• **Task details**
Report every line of the records that includes the word "against".

Input for this task START

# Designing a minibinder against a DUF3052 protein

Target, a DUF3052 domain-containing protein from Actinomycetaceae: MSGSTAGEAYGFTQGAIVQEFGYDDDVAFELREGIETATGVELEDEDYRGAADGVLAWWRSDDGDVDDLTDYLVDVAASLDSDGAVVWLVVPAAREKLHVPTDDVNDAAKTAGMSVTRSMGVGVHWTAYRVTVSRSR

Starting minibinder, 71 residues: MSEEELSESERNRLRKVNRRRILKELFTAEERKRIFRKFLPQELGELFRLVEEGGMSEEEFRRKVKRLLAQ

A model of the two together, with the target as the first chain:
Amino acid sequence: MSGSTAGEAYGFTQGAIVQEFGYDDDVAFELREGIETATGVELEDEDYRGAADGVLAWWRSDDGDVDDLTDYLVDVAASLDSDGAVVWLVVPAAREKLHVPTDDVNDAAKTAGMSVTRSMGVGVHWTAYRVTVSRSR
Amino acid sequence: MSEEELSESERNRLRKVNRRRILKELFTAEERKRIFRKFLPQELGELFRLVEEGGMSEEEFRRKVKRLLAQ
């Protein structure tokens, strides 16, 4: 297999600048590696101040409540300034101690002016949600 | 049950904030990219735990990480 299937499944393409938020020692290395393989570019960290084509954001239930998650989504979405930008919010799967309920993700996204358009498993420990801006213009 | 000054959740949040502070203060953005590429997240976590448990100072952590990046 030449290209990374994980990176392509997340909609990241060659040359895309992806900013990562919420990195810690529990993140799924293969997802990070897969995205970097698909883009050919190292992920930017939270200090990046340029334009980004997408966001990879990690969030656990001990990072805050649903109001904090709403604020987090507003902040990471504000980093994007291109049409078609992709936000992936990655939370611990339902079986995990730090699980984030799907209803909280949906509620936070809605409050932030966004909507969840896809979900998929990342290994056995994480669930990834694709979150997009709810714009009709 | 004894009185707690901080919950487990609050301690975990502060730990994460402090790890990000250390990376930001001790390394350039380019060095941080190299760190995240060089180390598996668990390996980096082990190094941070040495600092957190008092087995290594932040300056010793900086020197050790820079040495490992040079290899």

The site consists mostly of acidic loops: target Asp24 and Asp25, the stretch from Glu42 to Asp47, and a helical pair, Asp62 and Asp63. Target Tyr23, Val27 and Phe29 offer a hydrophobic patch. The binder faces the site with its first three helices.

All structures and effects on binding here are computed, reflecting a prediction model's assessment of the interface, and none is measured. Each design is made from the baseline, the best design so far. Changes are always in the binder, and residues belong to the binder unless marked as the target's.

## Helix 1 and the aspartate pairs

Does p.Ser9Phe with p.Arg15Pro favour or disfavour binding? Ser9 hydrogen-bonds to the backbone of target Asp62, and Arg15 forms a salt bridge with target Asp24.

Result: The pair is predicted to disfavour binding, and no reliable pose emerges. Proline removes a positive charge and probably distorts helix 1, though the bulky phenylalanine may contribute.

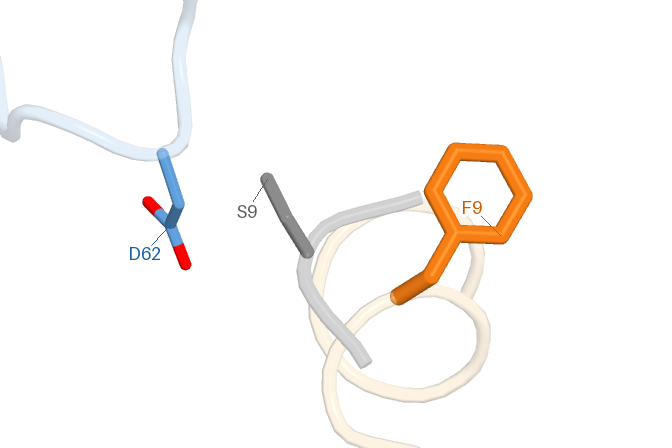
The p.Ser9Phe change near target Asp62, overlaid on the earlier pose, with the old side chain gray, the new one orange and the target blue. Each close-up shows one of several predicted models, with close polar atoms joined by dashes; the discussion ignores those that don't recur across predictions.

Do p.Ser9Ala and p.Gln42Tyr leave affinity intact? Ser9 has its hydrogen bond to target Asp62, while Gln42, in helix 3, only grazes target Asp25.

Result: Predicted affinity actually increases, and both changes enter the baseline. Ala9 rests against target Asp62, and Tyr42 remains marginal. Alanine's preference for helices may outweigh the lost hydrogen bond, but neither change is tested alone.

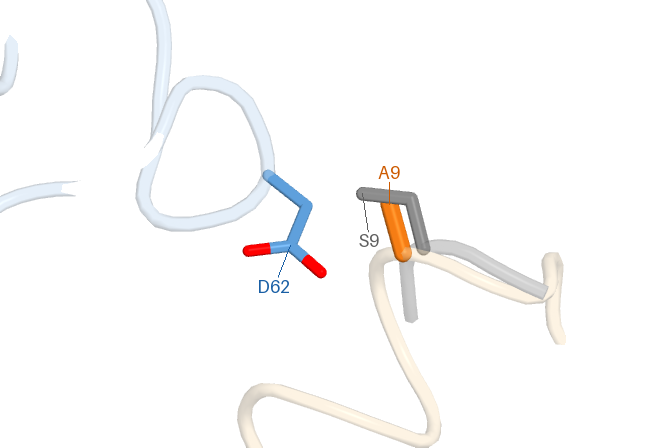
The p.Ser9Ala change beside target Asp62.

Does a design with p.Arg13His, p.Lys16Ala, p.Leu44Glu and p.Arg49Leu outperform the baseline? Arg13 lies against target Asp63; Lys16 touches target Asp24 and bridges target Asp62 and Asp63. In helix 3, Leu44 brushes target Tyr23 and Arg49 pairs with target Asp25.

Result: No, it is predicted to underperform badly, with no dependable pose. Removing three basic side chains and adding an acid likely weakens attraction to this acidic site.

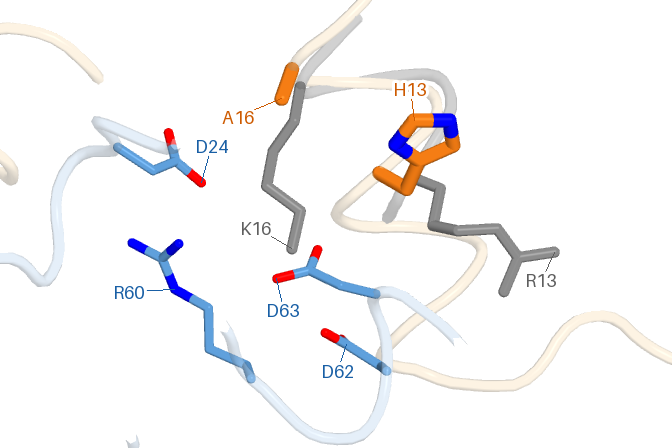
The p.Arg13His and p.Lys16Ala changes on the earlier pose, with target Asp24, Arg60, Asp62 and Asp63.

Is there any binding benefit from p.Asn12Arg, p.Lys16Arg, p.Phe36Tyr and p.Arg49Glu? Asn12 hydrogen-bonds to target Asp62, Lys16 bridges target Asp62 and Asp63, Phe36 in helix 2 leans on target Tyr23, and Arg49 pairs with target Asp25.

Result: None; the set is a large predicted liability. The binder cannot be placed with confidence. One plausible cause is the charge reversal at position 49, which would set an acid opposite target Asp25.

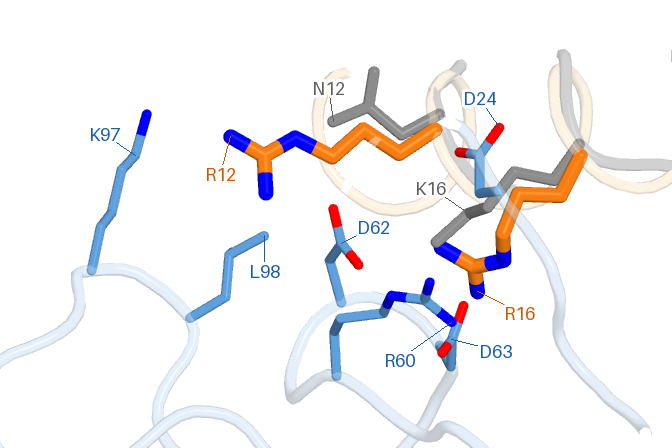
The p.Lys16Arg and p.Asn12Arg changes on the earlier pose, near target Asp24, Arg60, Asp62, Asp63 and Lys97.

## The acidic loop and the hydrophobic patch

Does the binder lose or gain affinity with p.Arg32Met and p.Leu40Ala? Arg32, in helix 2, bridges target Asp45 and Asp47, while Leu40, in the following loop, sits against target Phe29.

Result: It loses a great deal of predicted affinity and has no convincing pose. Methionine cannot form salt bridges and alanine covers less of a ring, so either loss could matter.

Input for this task END

• **Completed task**
# Designing a minibinder against a DUF3052 protein
Result: Predicted affinity actually increases, and both changes enter the baseline. Ala9 rests against target Asp62, and Tyr42 remains marginal. Alanine's preference for helices may outweigh the lost hydrogen bond, but neither change is tested alone.
Does a design with p.Arg13His, p.Lys16Ala, p.Leu44Glu and p.Arg49Leu outperform the baseline? Arg13 lies against target Asp63; Lys16 touches target Asp24 and bridges target Asp62 and Asp63. In helix 3, Leu44 brushes target Tyr23 and Arg49 pairs with target Asp25.
Does the binder lose or gain affinity with p.Arg32Met and p.Leu40Ala? Arg32, in helix 2, bridges target Asp45 and Asp47, while Leu40, in the following loop, sits against target Phe29.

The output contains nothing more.